Text Encoding

This little set of documents is an attempt to explain what i've learned about text encoding over the past little while, in the hopes that those who are curious may also understand. Please keep in mind that i claim to be no authority on the subject, but merely present this information in my own words, to the best of my knowledge. If you find errors within, please be sure to tell me about them. If this makes things clearer for you, i'd be happy to hear from you as well.

Some of the numbers i mention here will be in hexadecimal, because they tend to round out nicer that way. The hexadecimal digits go from 0 through 9, then A (for 10) through F (for 15), and each digit position is 16 (rather than 10) times more significant than the position on its right. To tell you that a number is in hexadecimal, i'll precede each one with a dollar sign.

Character Sets

A character set is a table which places a finite set of symbols in a one-to-one correspondence with a set of distinct integers. Our familiar companion ASCII, for instance, defines a meaning for each of the integers from 0 to 127; it includes, among other mappings, the association of the value 65 with the capital letter "A".

But the set of integers does not have to start at 0, end at any particular maximum value, or even be contiguous. For example, the character set used by HTML is only a subset of ASCII, which includes tab (9), linefeed (10), carriage-return (13), space (32), and the usual printing characters from 33 to 127.

Character Transfer Encodings

A character encoding is a scheme for representing the numeric values in a character set for a particular mode of transmission. Be careful not to get this confused with a character set, for it is quite a different animal.

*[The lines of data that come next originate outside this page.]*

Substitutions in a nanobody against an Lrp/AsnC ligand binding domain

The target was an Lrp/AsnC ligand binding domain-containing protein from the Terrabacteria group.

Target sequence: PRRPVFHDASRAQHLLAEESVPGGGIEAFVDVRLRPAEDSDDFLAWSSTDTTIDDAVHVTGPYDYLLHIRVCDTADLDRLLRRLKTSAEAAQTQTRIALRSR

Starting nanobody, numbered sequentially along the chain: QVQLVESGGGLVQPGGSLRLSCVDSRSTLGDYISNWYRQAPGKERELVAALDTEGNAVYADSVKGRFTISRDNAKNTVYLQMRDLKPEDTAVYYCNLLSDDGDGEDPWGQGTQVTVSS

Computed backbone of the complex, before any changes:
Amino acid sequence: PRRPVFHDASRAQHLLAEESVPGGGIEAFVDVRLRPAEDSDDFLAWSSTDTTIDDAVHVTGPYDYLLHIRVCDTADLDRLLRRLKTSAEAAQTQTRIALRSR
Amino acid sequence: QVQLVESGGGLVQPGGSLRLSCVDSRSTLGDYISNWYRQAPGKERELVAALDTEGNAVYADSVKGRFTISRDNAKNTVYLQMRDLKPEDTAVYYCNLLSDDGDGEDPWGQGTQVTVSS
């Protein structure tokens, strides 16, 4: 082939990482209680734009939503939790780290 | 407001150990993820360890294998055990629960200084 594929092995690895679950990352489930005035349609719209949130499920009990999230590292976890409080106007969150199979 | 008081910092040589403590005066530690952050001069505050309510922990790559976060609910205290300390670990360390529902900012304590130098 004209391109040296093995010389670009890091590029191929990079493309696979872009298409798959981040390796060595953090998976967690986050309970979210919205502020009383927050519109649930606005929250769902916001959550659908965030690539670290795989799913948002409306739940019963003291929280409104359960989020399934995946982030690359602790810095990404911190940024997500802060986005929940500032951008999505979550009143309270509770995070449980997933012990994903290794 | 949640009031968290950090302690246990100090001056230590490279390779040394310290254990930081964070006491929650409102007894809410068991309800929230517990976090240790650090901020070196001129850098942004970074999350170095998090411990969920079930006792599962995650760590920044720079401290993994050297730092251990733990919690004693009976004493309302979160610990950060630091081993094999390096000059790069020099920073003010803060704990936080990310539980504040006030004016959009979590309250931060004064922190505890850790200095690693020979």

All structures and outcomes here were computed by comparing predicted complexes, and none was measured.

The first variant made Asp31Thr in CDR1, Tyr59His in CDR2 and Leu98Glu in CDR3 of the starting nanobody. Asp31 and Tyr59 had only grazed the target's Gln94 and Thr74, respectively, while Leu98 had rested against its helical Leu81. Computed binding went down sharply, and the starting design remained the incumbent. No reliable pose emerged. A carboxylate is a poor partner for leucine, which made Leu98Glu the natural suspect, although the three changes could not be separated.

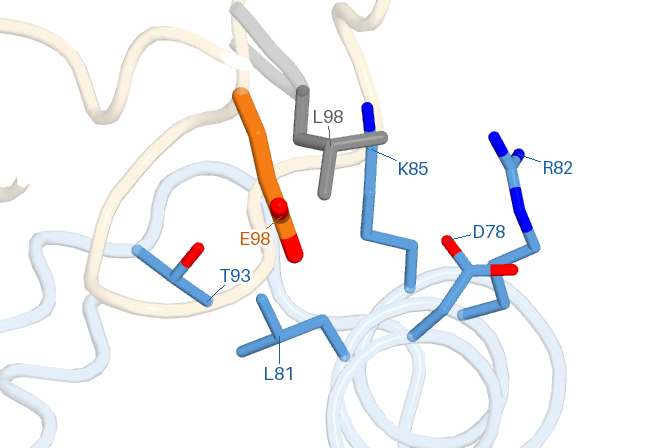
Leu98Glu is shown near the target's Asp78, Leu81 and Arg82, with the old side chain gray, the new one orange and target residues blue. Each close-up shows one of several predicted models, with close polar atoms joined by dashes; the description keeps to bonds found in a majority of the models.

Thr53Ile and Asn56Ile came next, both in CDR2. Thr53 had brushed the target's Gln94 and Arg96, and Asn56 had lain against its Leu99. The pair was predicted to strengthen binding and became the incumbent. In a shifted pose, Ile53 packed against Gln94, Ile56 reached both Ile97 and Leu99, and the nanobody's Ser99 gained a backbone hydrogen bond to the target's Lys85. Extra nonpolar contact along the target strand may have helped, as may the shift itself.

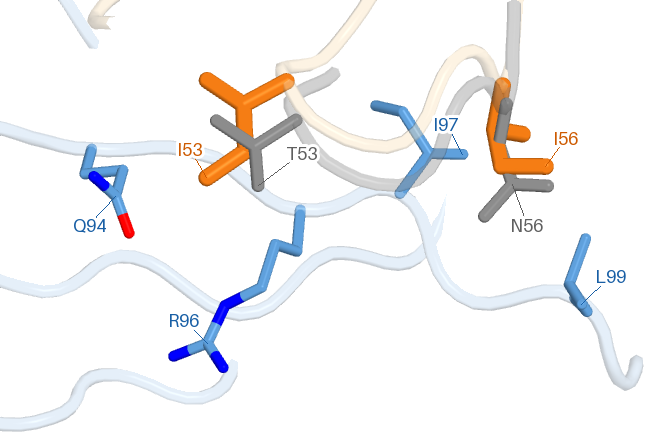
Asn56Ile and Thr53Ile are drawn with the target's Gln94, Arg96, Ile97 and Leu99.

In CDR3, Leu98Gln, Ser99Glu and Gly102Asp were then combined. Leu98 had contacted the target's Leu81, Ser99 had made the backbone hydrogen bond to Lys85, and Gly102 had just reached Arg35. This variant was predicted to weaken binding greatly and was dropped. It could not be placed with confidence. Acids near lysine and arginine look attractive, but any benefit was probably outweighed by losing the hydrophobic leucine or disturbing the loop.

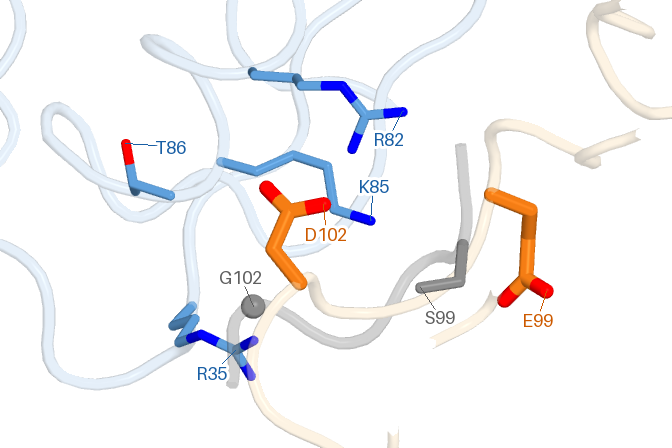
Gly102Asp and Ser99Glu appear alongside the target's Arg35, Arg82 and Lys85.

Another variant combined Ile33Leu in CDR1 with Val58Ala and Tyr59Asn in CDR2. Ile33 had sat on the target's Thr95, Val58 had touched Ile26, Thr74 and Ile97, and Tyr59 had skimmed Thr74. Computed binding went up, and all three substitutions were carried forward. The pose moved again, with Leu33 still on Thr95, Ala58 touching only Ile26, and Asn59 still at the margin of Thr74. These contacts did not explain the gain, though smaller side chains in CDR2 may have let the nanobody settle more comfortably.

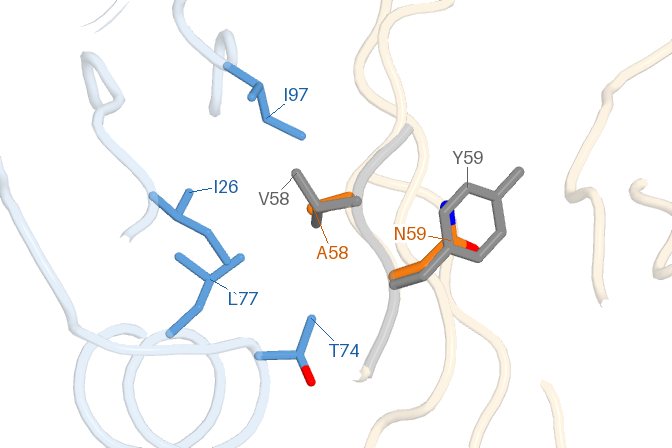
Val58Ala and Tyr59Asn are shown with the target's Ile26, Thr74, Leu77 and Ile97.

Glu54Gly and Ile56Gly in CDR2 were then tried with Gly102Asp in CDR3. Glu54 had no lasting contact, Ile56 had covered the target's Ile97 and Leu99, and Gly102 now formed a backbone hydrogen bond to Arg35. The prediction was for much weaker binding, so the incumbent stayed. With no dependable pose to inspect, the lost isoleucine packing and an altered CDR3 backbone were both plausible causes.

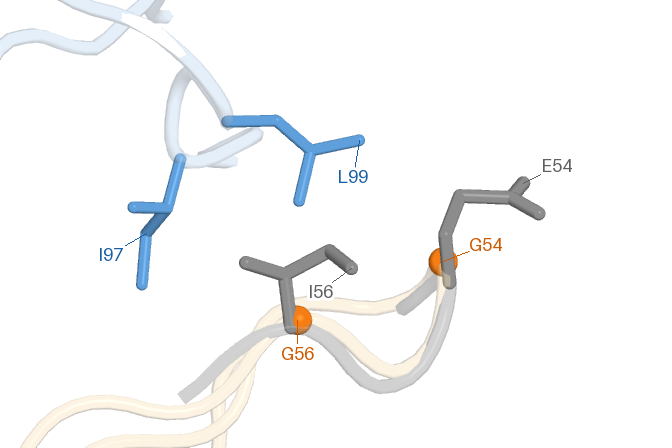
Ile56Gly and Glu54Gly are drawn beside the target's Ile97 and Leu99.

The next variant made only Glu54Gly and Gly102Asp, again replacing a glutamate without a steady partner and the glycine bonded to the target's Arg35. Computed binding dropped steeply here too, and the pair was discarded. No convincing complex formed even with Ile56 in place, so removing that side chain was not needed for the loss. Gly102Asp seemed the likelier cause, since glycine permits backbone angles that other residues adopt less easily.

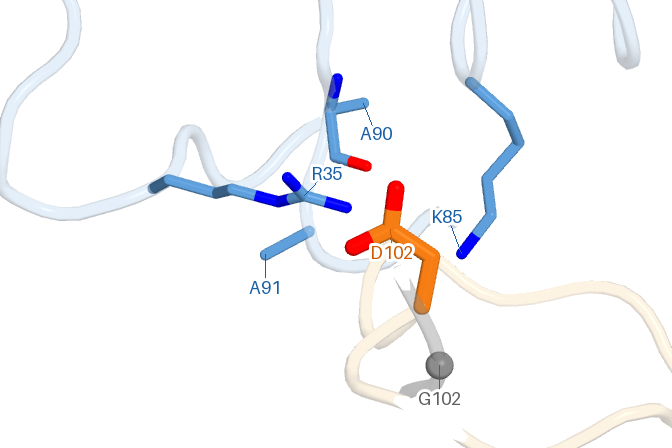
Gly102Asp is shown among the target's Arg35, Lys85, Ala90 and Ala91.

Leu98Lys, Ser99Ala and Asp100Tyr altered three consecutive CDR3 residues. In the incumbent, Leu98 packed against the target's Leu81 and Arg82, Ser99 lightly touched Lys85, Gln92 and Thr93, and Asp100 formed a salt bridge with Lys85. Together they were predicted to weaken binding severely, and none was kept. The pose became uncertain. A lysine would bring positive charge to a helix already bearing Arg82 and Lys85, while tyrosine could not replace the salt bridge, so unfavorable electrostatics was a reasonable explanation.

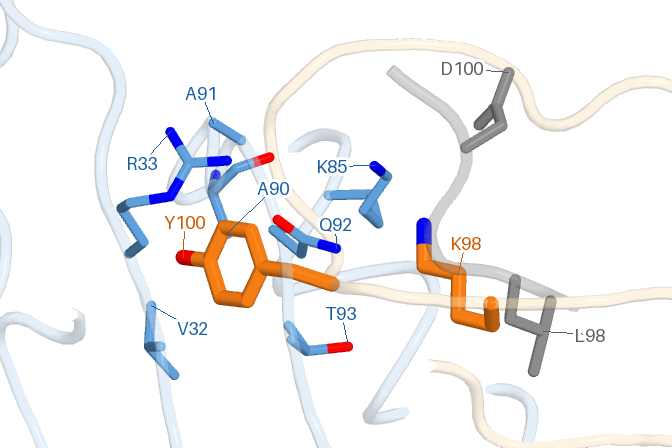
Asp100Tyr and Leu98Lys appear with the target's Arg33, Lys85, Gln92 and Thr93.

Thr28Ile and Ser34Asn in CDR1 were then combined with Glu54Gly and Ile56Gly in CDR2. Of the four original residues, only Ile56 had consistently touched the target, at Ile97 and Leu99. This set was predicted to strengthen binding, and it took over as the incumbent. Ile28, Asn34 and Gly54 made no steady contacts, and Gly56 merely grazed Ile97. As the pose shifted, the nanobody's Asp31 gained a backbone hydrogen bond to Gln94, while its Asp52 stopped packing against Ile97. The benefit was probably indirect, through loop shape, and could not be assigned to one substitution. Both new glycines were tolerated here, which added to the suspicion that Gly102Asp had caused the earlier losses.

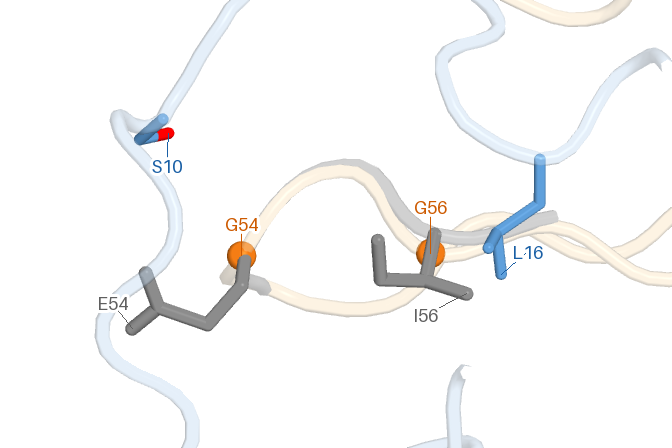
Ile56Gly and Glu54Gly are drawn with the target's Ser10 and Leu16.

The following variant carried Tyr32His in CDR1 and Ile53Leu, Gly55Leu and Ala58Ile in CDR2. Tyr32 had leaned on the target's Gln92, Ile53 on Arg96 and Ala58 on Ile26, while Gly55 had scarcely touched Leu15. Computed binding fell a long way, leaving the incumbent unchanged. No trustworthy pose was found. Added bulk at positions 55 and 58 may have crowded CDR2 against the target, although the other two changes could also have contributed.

In almost all situations, the goal of a character encoding is to map the numeric values of the characters on to a stream of 7-bit or 8-bit bytes, since that's how most transmission takes place. In the case of ASCII, we never have to worry about character encoding, because the range of those values is exactly the range of a 7-bit byte (from 0 to $7f). With some character sets, however, more than 128 different characters are required. That's where all the fun comes in.